你还真就说对了,我就是担心你把我吃了。桃井雏妃安安吐槽道,不过多亏了北苑美玲这句话,她身体放松了不少。
“我调查了你的人际关系。”北苑美玲开门见山地说。
“?”
“你和那个叫做‘志田清美’的小姑娘是朋友吧?”
“谈不上朋友,只是互相比较熟悉的同学罢了,就像是独自在野外探险时偶遇的人类,只是互相结伴而行罢了。”
“这种比喻还真是奇特呢。”北苑美玲闻言忍俊不禁地看着桃井雏妃。
“喜欢这种比喻吗?”
“嗯,不像课本里的那些比喻和骈句,我最讨厌那些文绉绉的话了,男人果然还是果断一点比较好,老是像川端康成或者太宰治之类的,那男人真的没救了。”
“美玲学姐把我当成了男人?”
“你不正是如此希望的吗?”
“...”
桃井雏妃脸上有些发烫,不知道该说些什么,北苑美玲把她内心里的话说出来,真的会让她很尴尬...
“麻麻~这种事情暂且先放一边吧,我其实想和你讨论一下那个叫做‘志田清美’的小女孩。”
“为什么?”
桃井雏妃不认为北苑美玲是一个爱多管闲事的人,志田清美和她没有任何的交集,她这样做的意义何在?
“因为...觉得那个孩子太可怜了。”
“可怜?”
“将自己完全奉献给她人这种生活理念...我虽然无法认同,但是可以理解,正因为这样,我才觉得有必要对她做出改变,你愿意去帮助她吗,男子汉?”
“...”
收回刚才的想法,北苑美玲完全是一个喜欢多管闲事的人。其实自己早该发现了,不论是她救下自己,还是对待植草七惠的态度,从中都可以看出北苑美玲是一个...爱多管闲事的人。

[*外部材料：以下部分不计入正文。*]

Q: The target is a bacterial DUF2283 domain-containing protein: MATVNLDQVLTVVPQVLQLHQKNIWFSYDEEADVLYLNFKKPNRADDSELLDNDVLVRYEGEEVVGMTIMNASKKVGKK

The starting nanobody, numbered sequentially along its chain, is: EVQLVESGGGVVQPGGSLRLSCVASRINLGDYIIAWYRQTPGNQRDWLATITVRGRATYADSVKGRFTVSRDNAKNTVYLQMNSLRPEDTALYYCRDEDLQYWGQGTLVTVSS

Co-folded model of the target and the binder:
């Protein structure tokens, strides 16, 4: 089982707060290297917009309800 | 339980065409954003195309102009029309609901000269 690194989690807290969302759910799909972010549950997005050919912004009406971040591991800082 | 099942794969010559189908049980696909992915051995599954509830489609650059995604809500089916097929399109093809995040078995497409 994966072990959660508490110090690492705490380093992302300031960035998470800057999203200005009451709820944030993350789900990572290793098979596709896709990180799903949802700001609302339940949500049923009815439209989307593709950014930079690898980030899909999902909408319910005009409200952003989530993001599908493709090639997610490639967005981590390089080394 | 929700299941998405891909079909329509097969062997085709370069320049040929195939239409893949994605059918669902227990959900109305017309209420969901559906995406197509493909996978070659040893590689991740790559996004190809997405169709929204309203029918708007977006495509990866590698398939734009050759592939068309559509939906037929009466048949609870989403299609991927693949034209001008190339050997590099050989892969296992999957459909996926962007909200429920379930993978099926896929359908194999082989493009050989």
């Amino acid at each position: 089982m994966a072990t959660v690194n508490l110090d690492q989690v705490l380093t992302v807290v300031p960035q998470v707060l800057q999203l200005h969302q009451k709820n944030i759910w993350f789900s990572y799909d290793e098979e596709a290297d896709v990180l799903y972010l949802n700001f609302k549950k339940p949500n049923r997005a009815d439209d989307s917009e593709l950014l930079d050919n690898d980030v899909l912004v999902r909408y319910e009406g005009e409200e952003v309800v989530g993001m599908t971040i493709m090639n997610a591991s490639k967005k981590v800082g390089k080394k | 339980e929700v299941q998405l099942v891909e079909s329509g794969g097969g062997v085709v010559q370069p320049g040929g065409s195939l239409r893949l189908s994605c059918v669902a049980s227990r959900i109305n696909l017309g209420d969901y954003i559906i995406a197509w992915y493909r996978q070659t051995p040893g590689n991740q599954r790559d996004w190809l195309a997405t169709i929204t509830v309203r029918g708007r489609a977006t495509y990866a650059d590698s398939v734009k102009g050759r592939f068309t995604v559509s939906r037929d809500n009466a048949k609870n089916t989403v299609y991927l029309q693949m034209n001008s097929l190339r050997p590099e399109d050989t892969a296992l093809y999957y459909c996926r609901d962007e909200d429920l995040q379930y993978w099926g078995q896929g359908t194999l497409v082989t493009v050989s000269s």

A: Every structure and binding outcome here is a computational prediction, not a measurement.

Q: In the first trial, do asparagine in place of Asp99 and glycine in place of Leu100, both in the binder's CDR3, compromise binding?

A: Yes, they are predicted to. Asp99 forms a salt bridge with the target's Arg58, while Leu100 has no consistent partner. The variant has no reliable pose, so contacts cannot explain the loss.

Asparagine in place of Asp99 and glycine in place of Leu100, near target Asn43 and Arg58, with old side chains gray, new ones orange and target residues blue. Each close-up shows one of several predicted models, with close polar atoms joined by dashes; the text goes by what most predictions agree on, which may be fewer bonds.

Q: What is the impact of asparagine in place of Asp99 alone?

“她很顽固的,我也对她说过我的想法,完全没有用,你放弃吧。”
“就这么轻言放弃?她不是你的朋友吗?她不是曾将你从阴郁之中拯救出来吗?桃井雏妃是这么冷血的人吗?”
空气中有一种难以言喻的压抑感,二人在此之中都沉默良久,不只是谁在这之中发出了一声叹息。
“美玲学姐才是冷血的吧...”
“那是‘她’,不是我。”
“那为什么明明恢复过来的学姐,还要继续‘她’的所作所为,甚至想把我大卸八块呢?”
“她当时已经那么做了!我能有什么办法?看着你伤口流血过多去死吗?还是让你浑身是血地将整件事情闹大?那还不如让我给你个痛快,这样的结局,起码不是最坏的!”
“...”
“对不起,我有我的理想,我还不能这么早去监狱或者墓地...我..真的很抱歉。”北苑美玲说到最后,声音已经哽咽了。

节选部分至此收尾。